Весь консилиум от такой рекомендации почему-то остерегся.
Любовь Дмитриевна снова обратилась к Горькому с мольбой о помощи.
Горький сам поехал в Москву и уже не письмом, а лично с заключением консилиума в руках обратился к Владимиру Ильичу. Ильич дал понять, что один этот вопрос решить не может, что этот вопрос будет решать Политбюро РКП(б), а документы отправил на Лубянку к Менжинскому Менжинский (цитирую Вл. Радзишевского): «…документы на выезд в Финляндию притормозил». Он тянул время. Он знал, чем на самом деле «болен» Блок, знал, вероятно, когда все это должно кончиться, и тянул время. Время тянул и дорогой Владимир Ильич. Напрасно Горький и Луначарский подталкивали его «Просим ЦК повлиять на т. Менжинского в благоприятном для Блока смысле».
Вл. Вл. Радзишевский («Лит. газ.», 28.8.91): «напрасно было тут ожидать, что, получив это письмо, председатель Совнаркома тут же устроит выволочку т. Менжинскому, а еще раньше запросит справку в Наркомздраве: не лучше ли, допустим, будут для Блока условия в Германии или Италии? Увы, Ленина занимало другое: есть ли гарантии, что за границей Блок сохранит свою лояльность к большевистскому режиму… Поэтому совсем не в Наркомздрав отсылает Ленин письмо Луначарского, а… в ЧК. «Тов. Менжинский, – приписывает он от себя, – Ваш отзыв? Верните, пожалуйста, с отзывом».
Если вспомнить, что в эти самые дни, а точнее, 3 августа 1921 года, из Петербурга в эмиграцию выехал поэт Ходасевич и почему-то Ленина не заботило, сохранит ли Ходасевич в эмиграции лояльность к большевикам, если вспомнить, что лишь годом позже в эмиграцию выехали с позволения Владимира Ильича более двадцати крупнейших профессоров, философов, в том числе Бердяев, Сергей Булгаков, Лосский, Франк, то забота о лояльности полуживого Блока кажется странной.
На самом деле ничего странного в этом нет.
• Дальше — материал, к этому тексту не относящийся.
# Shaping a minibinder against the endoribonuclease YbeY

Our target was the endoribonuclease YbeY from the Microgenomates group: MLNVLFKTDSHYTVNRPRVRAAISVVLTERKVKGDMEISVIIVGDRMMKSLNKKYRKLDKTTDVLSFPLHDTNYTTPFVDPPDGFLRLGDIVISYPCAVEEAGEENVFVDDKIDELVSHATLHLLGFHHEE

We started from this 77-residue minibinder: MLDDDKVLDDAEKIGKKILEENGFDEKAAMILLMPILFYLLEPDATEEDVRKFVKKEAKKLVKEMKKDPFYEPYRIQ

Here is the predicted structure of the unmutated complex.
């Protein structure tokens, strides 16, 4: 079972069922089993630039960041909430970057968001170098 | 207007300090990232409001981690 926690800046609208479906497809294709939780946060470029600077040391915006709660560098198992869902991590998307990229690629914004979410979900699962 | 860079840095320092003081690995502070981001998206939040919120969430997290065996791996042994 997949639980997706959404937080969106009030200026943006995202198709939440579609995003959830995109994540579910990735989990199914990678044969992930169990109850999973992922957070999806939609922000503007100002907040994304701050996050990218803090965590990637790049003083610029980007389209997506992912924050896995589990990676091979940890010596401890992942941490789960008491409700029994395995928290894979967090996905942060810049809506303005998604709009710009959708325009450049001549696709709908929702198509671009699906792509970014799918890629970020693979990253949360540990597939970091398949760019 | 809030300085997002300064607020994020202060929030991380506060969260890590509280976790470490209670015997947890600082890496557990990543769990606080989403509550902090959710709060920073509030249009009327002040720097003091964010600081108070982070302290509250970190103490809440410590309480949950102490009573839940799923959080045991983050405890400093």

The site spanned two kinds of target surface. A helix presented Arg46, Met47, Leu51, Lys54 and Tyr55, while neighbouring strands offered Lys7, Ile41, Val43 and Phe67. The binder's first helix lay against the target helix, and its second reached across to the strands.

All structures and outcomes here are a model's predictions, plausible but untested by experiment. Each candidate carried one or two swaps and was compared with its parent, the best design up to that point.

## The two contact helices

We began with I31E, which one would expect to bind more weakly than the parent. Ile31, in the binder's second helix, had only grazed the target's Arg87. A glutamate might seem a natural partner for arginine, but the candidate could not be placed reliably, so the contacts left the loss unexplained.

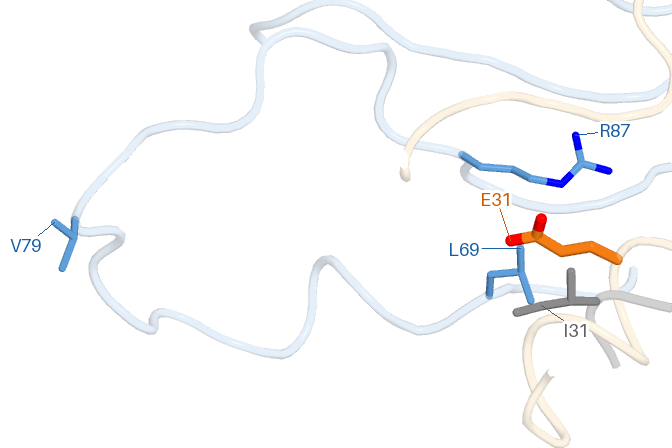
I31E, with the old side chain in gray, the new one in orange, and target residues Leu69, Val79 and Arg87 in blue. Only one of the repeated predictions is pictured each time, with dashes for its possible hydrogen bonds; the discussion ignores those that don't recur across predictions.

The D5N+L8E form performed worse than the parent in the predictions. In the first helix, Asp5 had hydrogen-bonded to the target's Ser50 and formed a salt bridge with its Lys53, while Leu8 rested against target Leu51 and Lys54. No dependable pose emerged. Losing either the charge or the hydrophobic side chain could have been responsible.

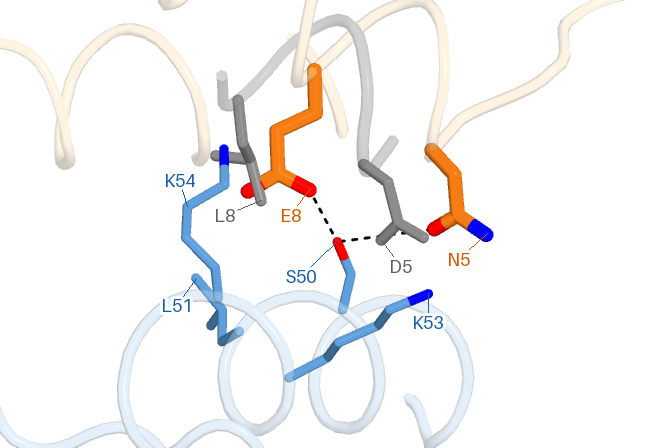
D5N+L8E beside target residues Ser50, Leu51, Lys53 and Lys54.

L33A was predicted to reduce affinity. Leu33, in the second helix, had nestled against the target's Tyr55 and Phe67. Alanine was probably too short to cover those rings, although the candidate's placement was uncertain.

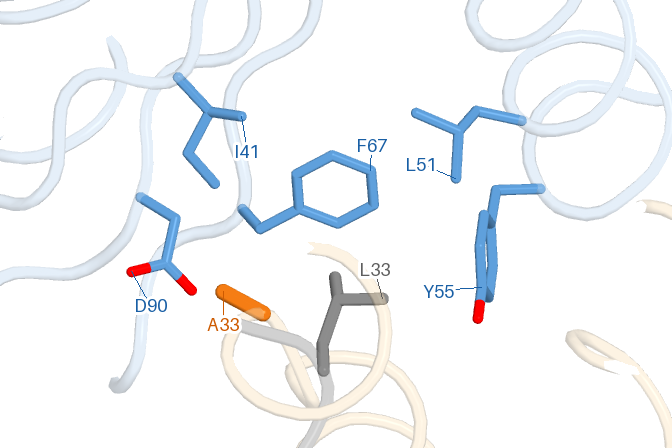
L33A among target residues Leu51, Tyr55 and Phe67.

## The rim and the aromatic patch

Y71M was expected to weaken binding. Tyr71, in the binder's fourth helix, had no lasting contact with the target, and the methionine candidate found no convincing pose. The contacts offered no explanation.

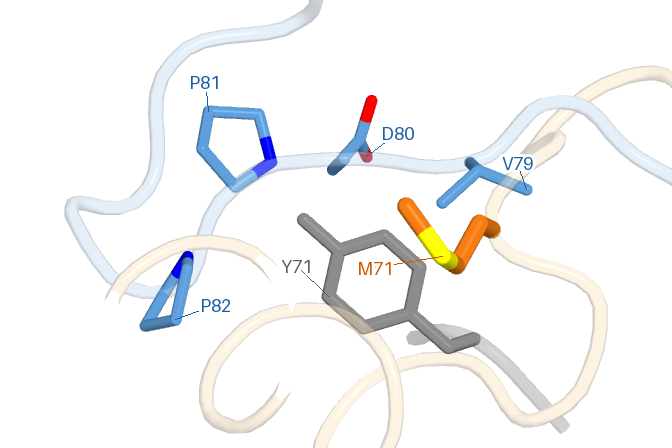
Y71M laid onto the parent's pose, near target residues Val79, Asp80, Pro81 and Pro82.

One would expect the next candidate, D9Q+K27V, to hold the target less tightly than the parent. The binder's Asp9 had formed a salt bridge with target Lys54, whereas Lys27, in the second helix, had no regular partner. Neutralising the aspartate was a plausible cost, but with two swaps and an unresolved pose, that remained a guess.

К этому времени Ленина, по-моему, не очень-то заботила лояльность к большевистскому режиму какого-нибудь отдельного интеллигента. В конце концов уже находились в эмиграции и вовсе не были лояльны к большевикам десятки русских интеллигентов (Бунин, Куприн, Мережковский, Ив. Шмелев, Шаляпин, Цветаева) и от их нелояльности большевистский режим не рушился. Выиграна гражданская война, бояться было уже нечего. Не случайно легко и без проблем выпустили и Ходасевича и два десятка упомянутых нами ученых-философов.